(Source data)
|---|

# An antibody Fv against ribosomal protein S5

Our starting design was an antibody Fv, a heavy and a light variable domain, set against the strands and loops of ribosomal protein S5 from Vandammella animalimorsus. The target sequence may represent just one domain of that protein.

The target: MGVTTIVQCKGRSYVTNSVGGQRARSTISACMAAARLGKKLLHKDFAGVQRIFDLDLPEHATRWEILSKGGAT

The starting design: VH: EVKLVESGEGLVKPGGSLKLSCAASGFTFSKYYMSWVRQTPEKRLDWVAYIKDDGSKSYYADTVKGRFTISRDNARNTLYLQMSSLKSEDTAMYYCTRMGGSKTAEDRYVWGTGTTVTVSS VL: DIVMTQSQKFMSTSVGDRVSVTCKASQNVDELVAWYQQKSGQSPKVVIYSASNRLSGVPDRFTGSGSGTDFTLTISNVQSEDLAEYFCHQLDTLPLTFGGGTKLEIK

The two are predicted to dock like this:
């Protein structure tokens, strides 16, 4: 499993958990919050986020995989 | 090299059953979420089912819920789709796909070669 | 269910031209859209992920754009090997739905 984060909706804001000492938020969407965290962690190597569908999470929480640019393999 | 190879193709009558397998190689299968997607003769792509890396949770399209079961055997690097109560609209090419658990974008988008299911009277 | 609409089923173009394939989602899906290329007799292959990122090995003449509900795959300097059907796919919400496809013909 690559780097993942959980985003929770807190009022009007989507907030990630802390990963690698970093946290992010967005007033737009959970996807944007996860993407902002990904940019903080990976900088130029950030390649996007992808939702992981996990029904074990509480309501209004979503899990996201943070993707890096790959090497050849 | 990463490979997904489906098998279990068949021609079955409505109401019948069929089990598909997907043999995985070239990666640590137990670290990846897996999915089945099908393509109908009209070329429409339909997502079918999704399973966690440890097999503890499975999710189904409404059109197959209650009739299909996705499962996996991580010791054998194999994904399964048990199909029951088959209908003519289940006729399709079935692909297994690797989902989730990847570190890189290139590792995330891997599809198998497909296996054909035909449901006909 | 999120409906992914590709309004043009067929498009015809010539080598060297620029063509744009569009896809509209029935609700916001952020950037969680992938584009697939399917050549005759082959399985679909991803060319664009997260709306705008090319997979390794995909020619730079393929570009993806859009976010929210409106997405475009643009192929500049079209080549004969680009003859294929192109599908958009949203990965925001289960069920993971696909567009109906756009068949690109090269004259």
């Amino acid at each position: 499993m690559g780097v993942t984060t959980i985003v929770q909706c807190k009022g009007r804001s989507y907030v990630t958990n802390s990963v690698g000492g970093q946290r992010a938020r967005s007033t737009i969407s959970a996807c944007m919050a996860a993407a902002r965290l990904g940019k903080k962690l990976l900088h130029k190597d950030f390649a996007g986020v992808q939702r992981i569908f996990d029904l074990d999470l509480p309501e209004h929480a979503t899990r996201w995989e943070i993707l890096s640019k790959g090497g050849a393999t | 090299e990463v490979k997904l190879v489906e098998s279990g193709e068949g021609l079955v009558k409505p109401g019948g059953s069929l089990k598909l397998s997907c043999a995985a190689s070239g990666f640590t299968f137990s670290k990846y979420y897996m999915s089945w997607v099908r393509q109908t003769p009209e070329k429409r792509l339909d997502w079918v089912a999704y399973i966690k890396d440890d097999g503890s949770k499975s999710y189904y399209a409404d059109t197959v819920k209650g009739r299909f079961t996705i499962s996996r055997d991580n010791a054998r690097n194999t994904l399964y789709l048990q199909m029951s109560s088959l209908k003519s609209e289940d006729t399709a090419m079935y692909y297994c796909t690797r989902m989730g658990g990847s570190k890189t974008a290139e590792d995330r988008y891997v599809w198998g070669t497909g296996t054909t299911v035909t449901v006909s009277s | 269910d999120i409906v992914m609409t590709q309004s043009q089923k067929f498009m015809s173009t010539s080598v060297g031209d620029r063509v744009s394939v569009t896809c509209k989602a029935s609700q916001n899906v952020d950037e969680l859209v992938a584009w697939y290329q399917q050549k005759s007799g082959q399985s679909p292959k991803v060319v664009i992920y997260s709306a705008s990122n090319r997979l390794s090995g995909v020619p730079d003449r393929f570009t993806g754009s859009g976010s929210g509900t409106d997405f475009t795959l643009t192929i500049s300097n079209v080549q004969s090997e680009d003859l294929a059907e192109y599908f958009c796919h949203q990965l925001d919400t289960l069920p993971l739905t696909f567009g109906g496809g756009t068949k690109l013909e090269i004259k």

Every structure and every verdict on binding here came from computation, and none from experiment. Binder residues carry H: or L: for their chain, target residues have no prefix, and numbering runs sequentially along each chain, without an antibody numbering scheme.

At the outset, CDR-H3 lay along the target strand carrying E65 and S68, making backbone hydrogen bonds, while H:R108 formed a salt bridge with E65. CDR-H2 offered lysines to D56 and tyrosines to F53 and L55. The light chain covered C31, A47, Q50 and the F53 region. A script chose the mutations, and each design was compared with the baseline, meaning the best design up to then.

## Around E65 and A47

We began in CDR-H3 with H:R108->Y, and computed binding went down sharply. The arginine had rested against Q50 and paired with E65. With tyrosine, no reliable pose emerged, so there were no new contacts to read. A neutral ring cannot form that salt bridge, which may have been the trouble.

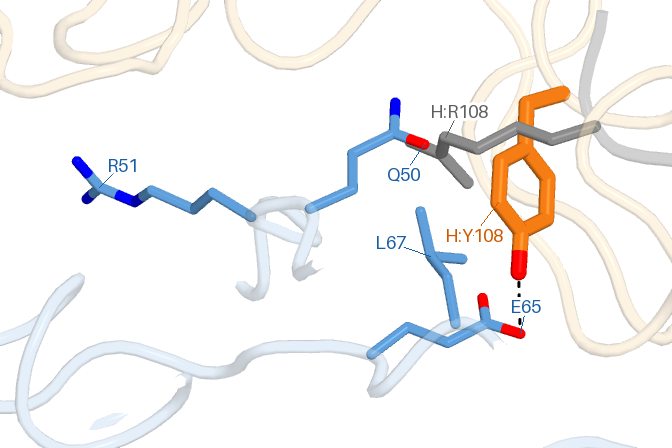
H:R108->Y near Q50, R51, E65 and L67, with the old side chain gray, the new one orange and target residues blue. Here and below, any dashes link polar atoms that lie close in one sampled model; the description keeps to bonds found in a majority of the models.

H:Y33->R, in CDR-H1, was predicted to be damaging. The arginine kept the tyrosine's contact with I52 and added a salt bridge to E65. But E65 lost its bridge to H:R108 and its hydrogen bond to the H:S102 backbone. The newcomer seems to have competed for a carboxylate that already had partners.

|---|

What to produce:
Word-for-word copy, no pictures: write out the entries above in full.

Response to the task:
# An antibody Fv against ribosomal protein S5

Our starting design was an antibody Fv, a heavy and a light variable domain, set against the strands and loops of ribosomal protein S5 from Vandammella animalimorsus. The target sequence may represent just one domain of that protein.

The target: MGVTTIVQCKGRSYVTNSVGGQRARSTISACMAAARLGKKLLHKDFAGVQRIFDLDLPEHATRWEILSKGGAT

The starting design: VH: EVKLVESGEGLVKPGGSLKLSCAASGFTFSKYYMSWVRQTPEKRLDWVAYIKDDGSKSYYADTVKGRFTISRDNARNTLYLQMSSLKSEDTAMYYCTRMGGSKTAEDRYVWGTGTTVTVSS VL: DIVMTQSQKFMSTSVGDRVSVTCKASQNVDELVAWYQQKSGQSPKVVIYSASNRLSGVPDRFTGSGSGTDFTLTISNVQSEDLAEYFCHQLDTLPLTFGGGTKLEIK

The two are predicted to dock like this:
């Protein structure tokens, strides 16, 4: 499993958990919050986020995989 | 090299059953979420089912819920789709796909070669 | 269910031209859209992920754009090997739905 984060909706804001000492938020969407965290962690190597569908999470929480640019393999 | 190879193709009558397998190689299968997607003769792509890396949770399209079961055997690097109560609209090419658990974008988008299911009277 | 609409089923173009394939989602899906290329007799292959990122090995003449509900795959300097059907796919919400496809013909 690559780097993942959980985003929770807190009022009007989507907030990630802390990963690698970093946290992010967005007033737009959970996807944007996860993407902002990904940019903080990976900088130029950030390649996007992808939702992981996990029904074990509480309501209004979503899990996201943070993707890096790959090497050849 | 990463490979997904489906098998279990068949021609079955409505109401019948069929089990598909997907043999995985070239990666640590137990670290990846897996999915089945099908393509109908009209070329429409339909997502079918999704399973966690440890097999503890499975999710189904409404059109197959209650009739299909996705499962996996991580010791054998194999994904399964048990199909029951088959209908003519289940006729399709079935692909297994690797989902989730990847570190890189290139590792995330891997599809198998497909296996054909035909449901006909 | 999120409906992914590709309004043009067929498009015809010539080598060297620029063509744009569009896809509209029935609700916001952020950037969680992938584009697939399917050549005759082959399985679909991803060319664009997260709306705008090319997979390794995909020619730079393929570009993806859009976010929210409106997405475009643009192929500049079209080549004969680009003859294929192109599908958009949203990965925001289960069920993971696909567009109906756009068949690109090269004259």
């Amino acid at each position: 499993m690559g780097v993942t984060t959980i985003v929770q909706c807190k009022g009007r804001s989507y907030v990630t958990n802390s990963v690698g000492g970093q946290r992010a938020r967005s007033t737009i969407s959970a996807c944007m919050a996860a993407a902002r965290l990904g940019k903080k962690l990976l900088h130029k190597d950030f390649a996007g986020v992808q939702r992981i569908f996990d029904l074990d999470l509480p309501e209004h929480a979503t899990r996201w995989e943070i993707l890096s640019k790959g090497g050849a393999t | 090299e990463v490979k997904l190879v489906e098998s279990g193709e068949g021609l079955v009558k409505p109401g019948g059953s069929l089990k598909l397998s997907c043999a995985a190689s070239g990666f640590t299968f137990s670290k990846y979420y897996m999915s089945w997607v099908r393509q109908t003769p009209e070329k429409r792509l339909d997502w079918v089912a999704y399973i966690k890396d440890d097999g503890s949770k499975s999710y189904y399209a409404d059109t197959v819920k209650g009739r299909f079961t996705i499962s996996r055997d991580n010791a054998r690097n194999t994904l399964y789709l048990q199909m029951s109560s088959l209908k003519s609209e289940d006729t399709a090419m079935y692909y297994c796909t690797r989902m989730g658990g990847s570190k890189t974008a290139e590792d995330r988008y891997v599809w198998g070669t497909g296996t054909t299911v035909t449901v006909s009277s | 269910d999120i409906v992914m609409t590709q309004s043009q089923k067929f498009m015809s173009t010539s080598v060297g031209d620029r063509v744009s394939v569009t896809c509209k989602a029935s609700q916001n899906v952020d950037e969680l859209v992938a584009w697939y290329q399917q050549k005759s007799g082959q399985s679909p292959k991803v060319v664009i992920y997260s709306a705008s990122n090319r997979l390794s090995g995909v020619p730079d003449r393929f570009t993806g754009s859009g976010s929210g509900t409106d997405f475009t795959l643009t192929i500049s300097n079209v080549q004969s090997e680009d003859l294929a059907e192109y599908f958009c796919h949203q990965l925001d919400t289960l069920p993971l739905t696909f567009g109906g496809g756009t068949k690109l013909e090269i004259k």

Every structure and every verdict on binding here came from computation, and none from experiment. Binder residues carry H: or L: for their chain, target residues have no prefix, and numbering runs sequentially along each chain, without an antibody numbering scheme.

At the outset, CDR-H3 lay along the target strand carrying E65 and S68, making backbone hydrogen bonds, while H:R108 formed a salt bridge with E65. CDR-H2 offered lysines to D56 and tyrosines to F53 and L55. The light chain covered C31, A47, Q50 and the F53 region. A script chose the mutations, and each design was compared with the baseline, meaning the best design up to then.

## Around E65 and A47

We began in CDR-H3 with H:R108->Y, and computed binding went down sharply. The arginine had rested against Q50 and paired with E65. With tyrosine, no reliable pose emerged, so there were no new contacts to read. A neutral ring cannot form that salt bridge, which may have been the trouble.

H:R108->Y near Q50, R51, E65 and L67, with the old side chain gray, the new one orange and target residues blue. Here and below, any dashes link polar atoms that lie close in one sampled model; the description keeps to bonds found in a majority of the models.

H:Y33->R, in CDR-H1, was predicted to be damaging. The arginine kept the tyrosine's contact with I52 and added a salt bridge to E65. But E65 lost its bridge to H:R108 and its hydrogen bond to the H:S102 backbone. The newcomer seems to have competed for a carboxylate that already had partners.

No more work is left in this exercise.